In our law, the prosecution, in calling all their witnesses as to substance of the offence must have certainty and unanimity in what they testify, if there are divergent testimonies in this regard by these witnesses such divergent testimonies will result in what is known as contradictions. Unless such contradictions are resolved they lead to doubt, the benefit of which must be given to the accused person. But in the instant case there are facts from both the two classes of witnesses as done by the trial judge that greatly supported the case for the defence and by rejecting even in some cases partly the testimonies of some so-called “official witnesses”, it did great injustice to the case for the accused who is now the appellant. For example, the appellant said he was attacked by some members of the large crowd, just as the traffic warden who was beaten unconscious but in his case the attempt was to snatch his rifle from him. In the process the only four bullets inside accidentally discharged, wounding him in the ear and killing the dawodu brothers.

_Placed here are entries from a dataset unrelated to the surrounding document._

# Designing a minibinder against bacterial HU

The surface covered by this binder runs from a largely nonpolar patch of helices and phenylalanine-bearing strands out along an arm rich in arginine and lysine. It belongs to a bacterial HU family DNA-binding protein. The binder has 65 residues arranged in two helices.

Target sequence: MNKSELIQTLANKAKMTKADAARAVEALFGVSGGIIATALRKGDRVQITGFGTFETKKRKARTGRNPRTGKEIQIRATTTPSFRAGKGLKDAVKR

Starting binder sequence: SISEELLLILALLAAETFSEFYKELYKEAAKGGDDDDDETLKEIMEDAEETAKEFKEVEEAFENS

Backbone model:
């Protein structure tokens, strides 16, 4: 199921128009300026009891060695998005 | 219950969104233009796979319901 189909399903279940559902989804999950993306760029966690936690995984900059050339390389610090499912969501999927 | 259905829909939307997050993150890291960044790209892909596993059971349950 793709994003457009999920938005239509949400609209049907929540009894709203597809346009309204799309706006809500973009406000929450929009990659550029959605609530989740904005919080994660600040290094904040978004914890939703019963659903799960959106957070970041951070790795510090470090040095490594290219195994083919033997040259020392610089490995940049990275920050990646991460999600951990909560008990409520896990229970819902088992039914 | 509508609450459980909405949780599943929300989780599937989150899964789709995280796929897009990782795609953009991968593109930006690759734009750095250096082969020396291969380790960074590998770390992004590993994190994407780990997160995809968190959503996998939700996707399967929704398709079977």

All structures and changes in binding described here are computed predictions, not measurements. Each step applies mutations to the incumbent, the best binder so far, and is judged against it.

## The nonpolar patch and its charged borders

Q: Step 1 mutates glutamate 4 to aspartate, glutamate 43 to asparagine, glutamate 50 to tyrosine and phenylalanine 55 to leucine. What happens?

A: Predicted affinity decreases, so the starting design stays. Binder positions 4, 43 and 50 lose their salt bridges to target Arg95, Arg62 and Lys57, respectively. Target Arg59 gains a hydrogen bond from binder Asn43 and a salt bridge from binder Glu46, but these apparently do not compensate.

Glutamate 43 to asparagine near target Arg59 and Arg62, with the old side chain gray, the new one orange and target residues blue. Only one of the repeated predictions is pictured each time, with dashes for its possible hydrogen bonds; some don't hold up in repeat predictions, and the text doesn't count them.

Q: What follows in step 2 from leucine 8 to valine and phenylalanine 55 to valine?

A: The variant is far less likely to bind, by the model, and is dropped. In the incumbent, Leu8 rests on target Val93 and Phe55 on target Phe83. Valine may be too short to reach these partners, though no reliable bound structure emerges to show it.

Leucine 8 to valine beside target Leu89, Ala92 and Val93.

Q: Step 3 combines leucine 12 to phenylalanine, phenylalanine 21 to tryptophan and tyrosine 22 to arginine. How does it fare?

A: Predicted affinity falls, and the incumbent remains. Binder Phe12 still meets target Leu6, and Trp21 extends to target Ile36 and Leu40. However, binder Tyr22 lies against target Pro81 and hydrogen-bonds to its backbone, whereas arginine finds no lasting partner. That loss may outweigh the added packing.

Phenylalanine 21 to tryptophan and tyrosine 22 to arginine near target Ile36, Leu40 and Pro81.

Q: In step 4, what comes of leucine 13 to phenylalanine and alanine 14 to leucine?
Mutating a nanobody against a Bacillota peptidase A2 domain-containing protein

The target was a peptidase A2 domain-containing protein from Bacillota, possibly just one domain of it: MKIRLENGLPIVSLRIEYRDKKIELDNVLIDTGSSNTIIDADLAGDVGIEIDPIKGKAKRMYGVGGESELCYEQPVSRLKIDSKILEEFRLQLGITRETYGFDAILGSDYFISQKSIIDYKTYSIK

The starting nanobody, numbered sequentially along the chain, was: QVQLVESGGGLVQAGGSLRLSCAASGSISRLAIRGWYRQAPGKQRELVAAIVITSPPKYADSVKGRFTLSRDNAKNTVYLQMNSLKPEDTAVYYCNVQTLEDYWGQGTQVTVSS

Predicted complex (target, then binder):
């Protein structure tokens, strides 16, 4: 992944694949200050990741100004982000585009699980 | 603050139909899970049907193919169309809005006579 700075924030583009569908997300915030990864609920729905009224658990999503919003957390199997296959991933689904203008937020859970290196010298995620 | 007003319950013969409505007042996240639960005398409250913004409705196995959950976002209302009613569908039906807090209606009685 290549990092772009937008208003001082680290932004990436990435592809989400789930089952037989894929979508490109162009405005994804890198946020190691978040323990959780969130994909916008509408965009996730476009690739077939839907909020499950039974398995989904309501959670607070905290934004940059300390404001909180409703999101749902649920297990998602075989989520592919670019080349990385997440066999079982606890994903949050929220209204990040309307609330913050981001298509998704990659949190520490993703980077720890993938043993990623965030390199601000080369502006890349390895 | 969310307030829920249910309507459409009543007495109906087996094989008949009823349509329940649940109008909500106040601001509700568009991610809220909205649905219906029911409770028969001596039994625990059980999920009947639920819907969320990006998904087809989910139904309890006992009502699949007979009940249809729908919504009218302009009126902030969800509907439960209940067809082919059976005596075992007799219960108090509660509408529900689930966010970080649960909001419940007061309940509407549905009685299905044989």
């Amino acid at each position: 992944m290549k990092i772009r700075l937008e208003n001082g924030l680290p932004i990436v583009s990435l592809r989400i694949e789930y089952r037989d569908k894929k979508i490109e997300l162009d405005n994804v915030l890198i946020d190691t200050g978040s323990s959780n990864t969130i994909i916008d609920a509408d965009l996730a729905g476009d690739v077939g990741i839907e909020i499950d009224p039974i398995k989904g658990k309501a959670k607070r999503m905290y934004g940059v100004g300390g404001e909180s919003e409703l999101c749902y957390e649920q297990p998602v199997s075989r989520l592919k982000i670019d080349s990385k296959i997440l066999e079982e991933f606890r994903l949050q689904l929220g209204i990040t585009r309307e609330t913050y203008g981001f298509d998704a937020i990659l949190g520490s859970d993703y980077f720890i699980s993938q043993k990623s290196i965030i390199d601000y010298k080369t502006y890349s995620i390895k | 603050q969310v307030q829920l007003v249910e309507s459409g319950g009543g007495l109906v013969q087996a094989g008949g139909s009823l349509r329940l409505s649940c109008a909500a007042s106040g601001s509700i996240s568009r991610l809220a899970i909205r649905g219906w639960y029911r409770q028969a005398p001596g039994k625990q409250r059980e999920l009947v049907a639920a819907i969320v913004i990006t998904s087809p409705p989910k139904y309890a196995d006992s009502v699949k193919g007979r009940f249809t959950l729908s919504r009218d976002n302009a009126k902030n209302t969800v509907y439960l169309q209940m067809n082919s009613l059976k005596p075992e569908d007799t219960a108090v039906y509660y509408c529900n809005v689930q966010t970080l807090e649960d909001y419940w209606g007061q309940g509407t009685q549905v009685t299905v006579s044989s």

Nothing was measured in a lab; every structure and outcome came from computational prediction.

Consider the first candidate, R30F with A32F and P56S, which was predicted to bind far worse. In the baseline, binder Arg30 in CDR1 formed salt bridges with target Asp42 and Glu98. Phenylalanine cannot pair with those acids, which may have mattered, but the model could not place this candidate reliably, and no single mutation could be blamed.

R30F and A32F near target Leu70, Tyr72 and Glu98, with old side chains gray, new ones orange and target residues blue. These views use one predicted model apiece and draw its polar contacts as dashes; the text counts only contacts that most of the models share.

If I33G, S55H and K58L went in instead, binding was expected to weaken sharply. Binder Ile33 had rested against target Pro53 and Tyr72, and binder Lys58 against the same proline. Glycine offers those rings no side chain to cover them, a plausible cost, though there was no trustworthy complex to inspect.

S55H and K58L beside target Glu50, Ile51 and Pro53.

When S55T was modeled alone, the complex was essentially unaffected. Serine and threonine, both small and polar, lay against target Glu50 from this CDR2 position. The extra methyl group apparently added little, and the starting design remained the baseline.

At that stage, he had no more ammunition in the rifle and to frighten everybody off he had to threaten with the empty gun by waving it from right to left. Of course everybody ran away and he was able to escape. Without considering the depth of this evidence by the appellant and the so-called “official prosecution witnesses”, the point was totally missed as to the crux of the defence. Looked at as a whole, this failure of the trial judge to dispassionately look at all evidence in accordance with the law robbed him the opportunity to prevent his decision leading to injustice.

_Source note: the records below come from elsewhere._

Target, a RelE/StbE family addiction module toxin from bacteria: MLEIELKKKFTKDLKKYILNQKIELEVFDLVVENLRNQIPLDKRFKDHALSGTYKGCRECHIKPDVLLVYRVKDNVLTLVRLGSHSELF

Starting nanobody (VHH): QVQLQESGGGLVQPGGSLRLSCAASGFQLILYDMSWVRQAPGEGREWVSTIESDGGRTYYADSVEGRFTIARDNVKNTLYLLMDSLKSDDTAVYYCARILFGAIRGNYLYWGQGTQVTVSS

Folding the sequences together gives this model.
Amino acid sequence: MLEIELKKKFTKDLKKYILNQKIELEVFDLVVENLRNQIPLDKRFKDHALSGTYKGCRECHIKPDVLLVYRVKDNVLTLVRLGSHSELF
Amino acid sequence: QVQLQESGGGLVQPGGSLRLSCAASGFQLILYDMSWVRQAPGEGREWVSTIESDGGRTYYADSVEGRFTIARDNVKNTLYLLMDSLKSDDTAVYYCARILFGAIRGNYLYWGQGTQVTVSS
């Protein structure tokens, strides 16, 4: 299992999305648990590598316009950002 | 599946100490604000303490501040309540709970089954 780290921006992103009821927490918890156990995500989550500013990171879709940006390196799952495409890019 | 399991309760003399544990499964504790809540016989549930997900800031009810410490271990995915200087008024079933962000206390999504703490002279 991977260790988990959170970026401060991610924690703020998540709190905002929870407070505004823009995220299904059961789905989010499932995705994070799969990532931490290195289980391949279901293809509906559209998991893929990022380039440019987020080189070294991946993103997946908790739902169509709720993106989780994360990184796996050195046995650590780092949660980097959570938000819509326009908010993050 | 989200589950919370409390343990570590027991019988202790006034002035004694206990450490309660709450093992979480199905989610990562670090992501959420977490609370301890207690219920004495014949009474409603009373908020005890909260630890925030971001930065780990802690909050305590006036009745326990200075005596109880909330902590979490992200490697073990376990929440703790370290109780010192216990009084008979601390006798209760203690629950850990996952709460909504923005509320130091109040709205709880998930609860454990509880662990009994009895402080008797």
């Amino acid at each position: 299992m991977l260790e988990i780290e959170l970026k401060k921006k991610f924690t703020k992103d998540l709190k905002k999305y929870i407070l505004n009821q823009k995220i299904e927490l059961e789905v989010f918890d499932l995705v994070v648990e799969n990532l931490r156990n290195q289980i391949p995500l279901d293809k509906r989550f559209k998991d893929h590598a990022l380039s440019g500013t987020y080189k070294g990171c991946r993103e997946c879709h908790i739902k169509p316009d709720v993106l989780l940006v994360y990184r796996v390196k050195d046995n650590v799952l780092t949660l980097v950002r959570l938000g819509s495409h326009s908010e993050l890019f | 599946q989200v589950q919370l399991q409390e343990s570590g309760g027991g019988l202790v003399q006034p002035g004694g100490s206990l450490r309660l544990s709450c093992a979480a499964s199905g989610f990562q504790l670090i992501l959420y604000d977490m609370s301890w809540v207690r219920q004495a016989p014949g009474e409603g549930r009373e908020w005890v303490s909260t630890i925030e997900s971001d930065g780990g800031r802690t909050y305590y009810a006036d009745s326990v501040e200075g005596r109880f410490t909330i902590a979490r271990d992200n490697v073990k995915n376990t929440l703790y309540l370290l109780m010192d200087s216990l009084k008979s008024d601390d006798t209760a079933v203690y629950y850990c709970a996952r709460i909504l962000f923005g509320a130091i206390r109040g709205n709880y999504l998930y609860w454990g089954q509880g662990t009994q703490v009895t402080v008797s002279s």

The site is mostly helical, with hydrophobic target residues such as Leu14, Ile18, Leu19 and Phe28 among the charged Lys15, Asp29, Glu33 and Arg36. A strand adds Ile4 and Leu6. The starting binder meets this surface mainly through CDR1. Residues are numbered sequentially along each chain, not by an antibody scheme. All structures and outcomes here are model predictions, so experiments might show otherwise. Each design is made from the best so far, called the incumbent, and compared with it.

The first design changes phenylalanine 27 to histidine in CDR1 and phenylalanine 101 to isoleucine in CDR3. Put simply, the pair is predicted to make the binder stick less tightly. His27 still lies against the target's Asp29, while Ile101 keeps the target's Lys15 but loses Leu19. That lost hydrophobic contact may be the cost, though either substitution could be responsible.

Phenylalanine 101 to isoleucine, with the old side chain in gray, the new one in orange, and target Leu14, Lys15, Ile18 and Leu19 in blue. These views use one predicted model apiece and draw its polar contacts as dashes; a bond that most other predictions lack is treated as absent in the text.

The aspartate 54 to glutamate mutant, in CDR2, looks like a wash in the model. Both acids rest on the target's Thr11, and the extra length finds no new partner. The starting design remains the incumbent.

In all prosecution cases, the evidence put in by the prosecution must be considered in its totality. The time honoured practice of deciding on hostile witness must be borne in mind. Once the prosecution discovers a witness is giving contrary evidence to what he already said in his depositions to the police, the options are as follows: one, if the witness intimates before he goes into witness box that he would change his story, the prosecution will apply to the court that he would be called only for cross-examination as his evidence is contrary to his previous deposition. The court will accede to this and the evidence of this witness will be of no value to either side.

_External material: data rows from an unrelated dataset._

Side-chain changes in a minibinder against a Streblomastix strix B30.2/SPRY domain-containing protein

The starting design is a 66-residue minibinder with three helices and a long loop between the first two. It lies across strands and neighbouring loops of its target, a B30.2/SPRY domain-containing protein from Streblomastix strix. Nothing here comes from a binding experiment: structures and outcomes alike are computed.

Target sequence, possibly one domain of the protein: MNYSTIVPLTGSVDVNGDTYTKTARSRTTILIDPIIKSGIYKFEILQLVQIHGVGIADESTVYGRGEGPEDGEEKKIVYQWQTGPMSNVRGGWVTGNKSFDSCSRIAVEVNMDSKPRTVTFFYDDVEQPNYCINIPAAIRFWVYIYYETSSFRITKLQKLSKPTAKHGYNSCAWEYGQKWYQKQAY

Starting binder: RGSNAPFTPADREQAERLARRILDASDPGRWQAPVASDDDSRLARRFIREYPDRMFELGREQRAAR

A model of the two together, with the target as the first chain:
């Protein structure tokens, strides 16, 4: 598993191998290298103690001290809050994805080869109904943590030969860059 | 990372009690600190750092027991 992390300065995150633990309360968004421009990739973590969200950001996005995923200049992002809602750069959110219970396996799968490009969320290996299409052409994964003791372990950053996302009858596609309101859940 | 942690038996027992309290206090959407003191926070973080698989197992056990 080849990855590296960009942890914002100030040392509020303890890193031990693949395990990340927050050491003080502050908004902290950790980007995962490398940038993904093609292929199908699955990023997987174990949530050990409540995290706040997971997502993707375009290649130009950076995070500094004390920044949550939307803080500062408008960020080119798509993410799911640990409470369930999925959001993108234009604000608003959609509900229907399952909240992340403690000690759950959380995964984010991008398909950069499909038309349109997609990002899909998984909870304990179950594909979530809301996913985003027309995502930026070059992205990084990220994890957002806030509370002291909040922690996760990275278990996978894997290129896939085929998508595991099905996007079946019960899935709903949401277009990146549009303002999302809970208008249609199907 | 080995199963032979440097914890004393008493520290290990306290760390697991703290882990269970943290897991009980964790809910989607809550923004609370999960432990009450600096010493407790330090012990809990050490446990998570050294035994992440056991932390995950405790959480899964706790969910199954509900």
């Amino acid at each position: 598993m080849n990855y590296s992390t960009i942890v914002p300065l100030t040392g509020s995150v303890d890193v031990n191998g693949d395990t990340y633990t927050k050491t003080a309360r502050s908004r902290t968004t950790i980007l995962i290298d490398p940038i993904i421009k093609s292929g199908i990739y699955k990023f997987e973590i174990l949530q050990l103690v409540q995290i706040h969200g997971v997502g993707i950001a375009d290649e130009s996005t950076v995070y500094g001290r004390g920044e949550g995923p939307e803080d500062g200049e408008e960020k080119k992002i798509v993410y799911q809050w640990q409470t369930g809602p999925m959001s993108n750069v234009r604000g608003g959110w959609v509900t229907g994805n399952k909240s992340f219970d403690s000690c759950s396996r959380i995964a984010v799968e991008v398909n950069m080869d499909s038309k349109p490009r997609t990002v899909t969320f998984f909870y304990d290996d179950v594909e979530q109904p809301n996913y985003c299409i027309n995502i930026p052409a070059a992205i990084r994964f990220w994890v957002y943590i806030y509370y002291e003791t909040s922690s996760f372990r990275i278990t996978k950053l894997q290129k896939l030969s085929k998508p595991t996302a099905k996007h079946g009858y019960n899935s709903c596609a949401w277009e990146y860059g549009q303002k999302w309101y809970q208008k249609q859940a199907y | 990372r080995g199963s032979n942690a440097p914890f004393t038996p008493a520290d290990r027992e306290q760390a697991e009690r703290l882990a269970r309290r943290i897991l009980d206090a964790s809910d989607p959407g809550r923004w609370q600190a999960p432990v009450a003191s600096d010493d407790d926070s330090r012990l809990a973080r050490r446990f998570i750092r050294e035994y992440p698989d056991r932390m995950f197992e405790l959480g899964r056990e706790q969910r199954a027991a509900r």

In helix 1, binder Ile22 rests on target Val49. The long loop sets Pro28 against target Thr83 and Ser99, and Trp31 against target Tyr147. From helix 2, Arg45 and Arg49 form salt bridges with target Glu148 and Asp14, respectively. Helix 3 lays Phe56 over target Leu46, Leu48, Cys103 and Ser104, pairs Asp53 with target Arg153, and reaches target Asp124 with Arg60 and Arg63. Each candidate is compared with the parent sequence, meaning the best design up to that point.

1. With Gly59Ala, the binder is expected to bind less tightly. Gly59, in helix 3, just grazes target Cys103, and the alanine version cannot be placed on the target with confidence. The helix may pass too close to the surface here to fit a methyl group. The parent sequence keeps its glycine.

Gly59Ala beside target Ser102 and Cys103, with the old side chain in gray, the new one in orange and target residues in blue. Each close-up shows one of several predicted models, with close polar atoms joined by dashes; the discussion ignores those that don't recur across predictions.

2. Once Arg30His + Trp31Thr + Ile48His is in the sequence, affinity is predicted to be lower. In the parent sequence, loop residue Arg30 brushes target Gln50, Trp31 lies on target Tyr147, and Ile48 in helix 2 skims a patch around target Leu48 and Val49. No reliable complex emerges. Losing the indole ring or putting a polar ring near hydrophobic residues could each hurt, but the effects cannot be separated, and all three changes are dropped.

Secondly, if the witness resiles on getting into the witness box on his previous deposition on the same case, the prosecution applies to treat him as a hostile witness. In such cases the witness will be declared a hostile witness if the court rules so. But before ruling, the court must be satisfied as to the discrepancy in his previous deposition and evidence on oath. Once satisfied the court will rule the witness a hostile witness to be cross-examined by the prosecution. Without availing itself of this procedure the prosecution that dumps all contradictory testimonies before the court cannot have verdict of conviction. In the instant case, however, the trial court made fundamental error as to the assessment of the evidence of the prosecution and the defence evidence that the conviction is not just. Unfortunately the Court of Appeal inadvertently ignored the gross defect in upholding the trial court’s decision.

In conclusion, I find great merit in this appeal. The conviction of the appellant for murder cannot be allowed to stand in the face of all the contradictions in the case for the prosecution. This is a case of accidental discharge of the appellant’s gun when he was physically being attacked to seize his gun from him rather than a deliberate act to shoot. The conviction and sentence of death for murder passed by the trial court and upheld by the Court of Appeal are set aside. I enter a verdict of discharge and acquittal.